Dataset excerpts

==*==

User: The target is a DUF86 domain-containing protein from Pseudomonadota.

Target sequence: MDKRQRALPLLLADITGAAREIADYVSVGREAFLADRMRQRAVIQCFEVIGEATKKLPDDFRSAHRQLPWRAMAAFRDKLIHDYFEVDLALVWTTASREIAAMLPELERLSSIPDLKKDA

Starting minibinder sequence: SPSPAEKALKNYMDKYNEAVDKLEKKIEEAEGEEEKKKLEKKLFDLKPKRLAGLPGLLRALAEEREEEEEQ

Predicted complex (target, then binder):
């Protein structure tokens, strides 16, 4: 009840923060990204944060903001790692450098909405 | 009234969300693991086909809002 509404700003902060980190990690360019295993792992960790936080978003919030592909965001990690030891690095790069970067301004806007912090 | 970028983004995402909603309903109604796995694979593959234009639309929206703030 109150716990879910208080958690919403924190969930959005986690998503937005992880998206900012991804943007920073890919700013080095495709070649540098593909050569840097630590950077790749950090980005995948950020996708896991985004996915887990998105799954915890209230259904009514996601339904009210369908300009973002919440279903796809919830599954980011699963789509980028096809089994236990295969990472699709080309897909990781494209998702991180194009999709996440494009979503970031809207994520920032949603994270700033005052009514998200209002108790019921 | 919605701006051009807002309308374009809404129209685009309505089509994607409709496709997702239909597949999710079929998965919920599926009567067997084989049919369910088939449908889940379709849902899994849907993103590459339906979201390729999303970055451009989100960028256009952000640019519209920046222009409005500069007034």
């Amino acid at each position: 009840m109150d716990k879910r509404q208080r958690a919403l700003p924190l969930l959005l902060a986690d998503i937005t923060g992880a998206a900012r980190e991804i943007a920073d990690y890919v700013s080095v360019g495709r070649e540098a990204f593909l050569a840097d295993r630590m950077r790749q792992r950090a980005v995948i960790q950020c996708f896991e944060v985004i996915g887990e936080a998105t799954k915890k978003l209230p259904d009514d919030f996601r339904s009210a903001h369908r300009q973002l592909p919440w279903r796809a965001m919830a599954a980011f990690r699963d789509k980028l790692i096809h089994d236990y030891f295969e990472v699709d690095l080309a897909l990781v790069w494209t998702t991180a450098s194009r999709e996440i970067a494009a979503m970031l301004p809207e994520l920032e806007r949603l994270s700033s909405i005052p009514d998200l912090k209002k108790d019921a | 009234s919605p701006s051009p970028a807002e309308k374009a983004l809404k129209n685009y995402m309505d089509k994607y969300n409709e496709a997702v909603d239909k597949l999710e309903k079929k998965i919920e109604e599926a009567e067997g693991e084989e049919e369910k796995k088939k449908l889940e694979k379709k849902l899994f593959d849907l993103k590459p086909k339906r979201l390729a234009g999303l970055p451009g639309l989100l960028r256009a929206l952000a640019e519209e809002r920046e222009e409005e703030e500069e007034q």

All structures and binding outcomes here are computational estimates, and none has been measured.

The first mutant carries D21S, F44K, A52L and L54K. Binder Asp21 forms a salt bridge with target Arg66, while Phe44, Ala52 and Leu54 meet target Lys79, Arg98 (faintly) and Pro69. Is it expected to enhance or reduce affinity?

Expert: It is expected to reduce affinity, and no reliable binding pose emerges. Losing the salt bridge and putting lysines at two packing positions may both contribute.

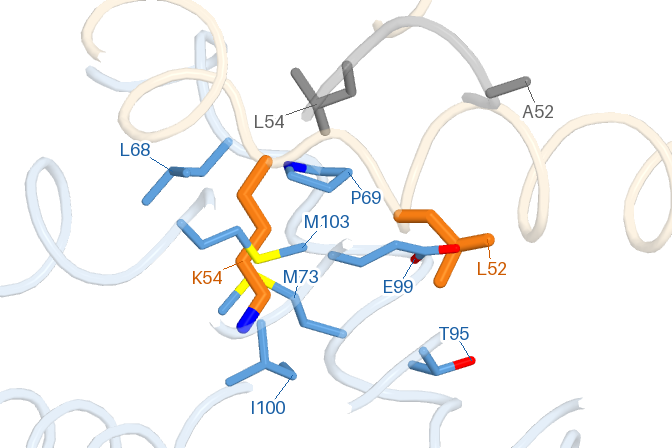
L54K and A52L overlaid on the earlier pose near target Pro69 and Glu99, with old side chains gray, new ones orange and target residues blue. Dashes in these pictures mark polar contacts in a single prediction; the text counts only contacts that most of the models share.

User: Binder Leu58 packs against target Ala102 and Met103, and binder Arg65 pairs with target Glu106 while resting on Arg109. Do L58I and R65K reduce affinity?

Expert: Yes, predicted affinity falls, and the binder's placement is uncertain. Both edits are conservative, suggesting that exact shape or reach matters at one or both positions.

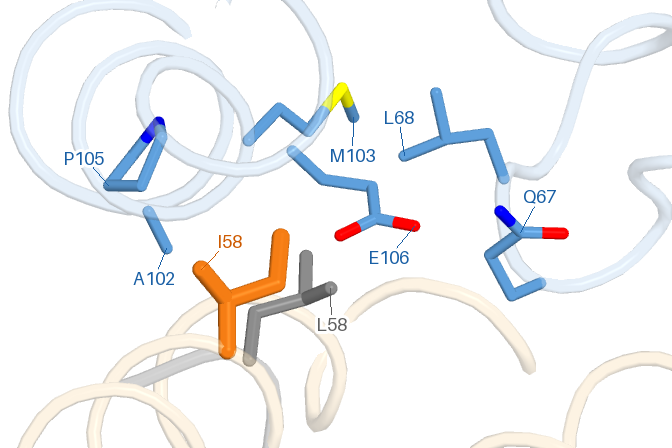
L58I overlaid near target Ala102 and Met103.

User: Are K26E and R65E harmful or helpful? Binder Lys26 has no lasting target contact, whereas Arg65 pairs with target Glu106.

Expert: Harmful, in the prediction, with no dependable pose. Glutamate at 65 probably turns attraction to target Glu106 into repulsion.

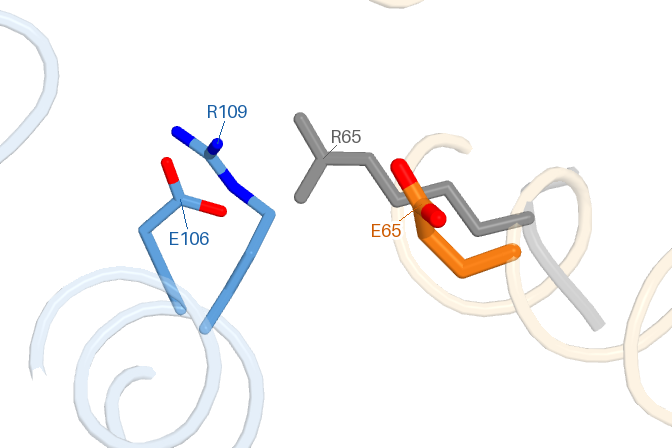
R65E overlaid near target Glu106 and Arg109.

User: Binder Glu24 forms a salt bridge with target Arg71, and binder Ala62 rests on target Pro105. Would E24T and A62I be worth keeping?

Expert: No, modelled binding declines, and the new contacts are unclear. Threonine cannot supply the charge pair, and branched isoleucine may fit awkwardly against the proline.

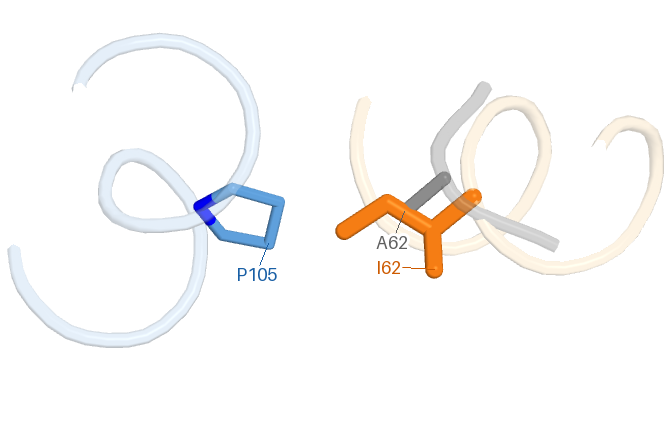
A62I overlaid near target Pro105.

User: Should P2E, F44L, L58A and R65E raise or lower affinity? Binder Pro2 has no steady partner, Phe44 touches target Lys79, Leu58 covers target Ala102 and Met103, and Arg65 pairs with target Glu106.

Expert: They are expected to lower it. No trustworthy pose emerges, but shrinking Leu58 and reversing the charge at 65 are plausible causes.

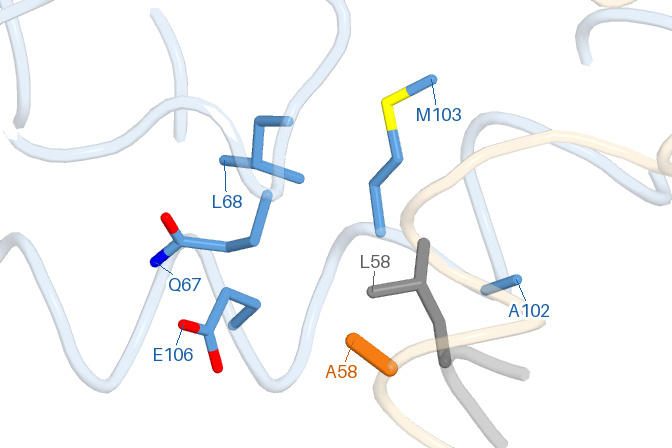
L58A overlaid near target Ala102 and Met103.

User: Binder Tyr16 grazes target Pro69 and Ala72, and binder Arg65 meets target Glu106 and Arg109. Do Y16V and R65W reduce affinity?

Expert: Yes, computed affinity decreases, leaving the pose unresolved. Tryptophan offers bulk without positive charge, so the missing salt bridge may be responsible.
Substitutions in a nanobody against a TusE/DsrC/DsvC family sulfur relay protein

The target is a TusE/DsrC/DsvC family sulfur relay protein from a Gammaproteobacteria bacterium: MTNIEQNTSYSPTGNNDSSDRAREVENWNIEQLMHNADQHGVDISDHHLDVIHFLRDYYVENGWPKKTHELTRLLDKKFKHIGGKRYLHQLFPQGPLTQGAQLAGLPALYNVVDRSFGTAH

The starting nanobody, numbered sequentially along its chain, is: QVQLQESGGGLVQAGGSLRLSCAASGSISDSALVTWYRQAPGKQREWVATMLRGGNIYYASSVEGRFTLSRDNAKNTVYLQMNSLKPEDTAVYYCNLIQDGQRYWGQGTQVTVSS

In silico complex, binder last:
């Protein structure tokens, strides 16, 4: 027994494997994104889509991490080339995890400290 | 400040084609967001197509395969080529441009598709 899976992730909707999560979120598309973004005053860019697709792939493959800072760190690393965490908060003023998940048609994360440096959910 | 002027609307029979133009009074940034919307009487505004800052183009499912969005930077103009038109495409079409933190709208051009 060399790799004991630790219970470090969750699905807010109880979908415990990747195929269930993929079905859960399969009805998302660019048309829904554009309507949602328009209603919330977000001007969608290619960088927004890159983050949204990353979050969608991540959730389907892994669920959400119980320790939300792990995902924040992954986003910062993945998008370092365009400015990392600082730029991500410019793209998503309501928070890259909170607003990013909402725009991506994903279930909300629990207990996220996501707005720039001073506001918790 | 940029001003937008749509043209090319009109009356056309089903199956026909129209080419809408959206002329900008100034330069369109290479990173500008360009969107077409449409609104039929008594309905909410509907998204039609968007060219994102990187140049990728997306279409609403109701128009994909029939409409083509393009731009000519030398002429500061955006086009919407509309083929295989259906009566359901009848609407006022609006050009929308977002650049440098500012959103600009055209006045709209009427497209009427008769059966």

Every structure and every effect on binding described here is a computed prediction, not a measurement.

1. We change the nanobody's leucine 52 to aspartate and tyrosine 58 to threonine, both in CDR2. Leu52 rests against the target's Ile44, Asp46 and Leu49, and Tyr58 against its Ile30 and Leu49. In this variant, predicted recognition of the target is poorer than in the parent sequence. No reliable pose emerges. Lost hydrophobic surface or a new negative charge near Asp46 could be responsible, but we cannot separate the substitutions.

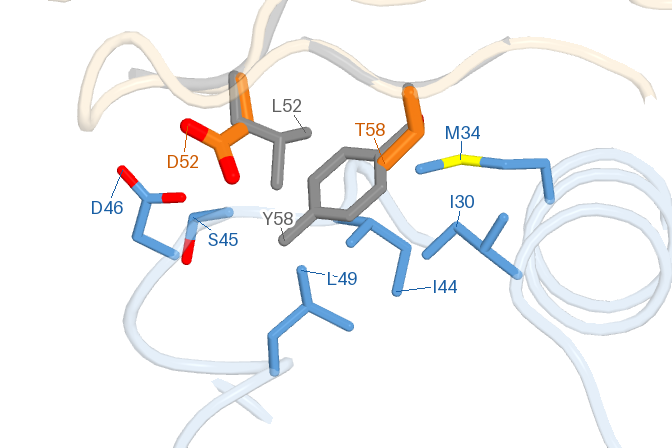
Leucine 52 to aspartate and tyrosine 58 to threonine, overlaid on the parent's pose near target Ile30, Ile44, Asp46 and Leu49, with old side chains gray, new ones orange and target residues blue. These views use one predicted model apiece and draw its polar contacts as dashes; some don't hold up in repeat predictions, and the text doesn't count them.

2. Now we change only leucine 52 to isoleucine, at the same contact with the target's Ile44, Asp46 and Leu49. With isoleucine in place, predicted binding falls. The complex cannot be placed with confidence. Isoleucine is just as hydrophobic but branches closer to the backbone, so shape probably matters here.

==*==

* _Work to complete_: An exact transcription is needed of the lines from the one with "Expert: No, modelled" to the one with "A62I overlaid near target Pro105." above, both ends included, with pictures left out.

* _Task output_:
Expert: No, modelled binding declines, and the new contacts are unclear. Threonine cannot supply the charge pair, and branched isoleucine may fit awkwardly against the proline.

A62I overlaid near target Pro105.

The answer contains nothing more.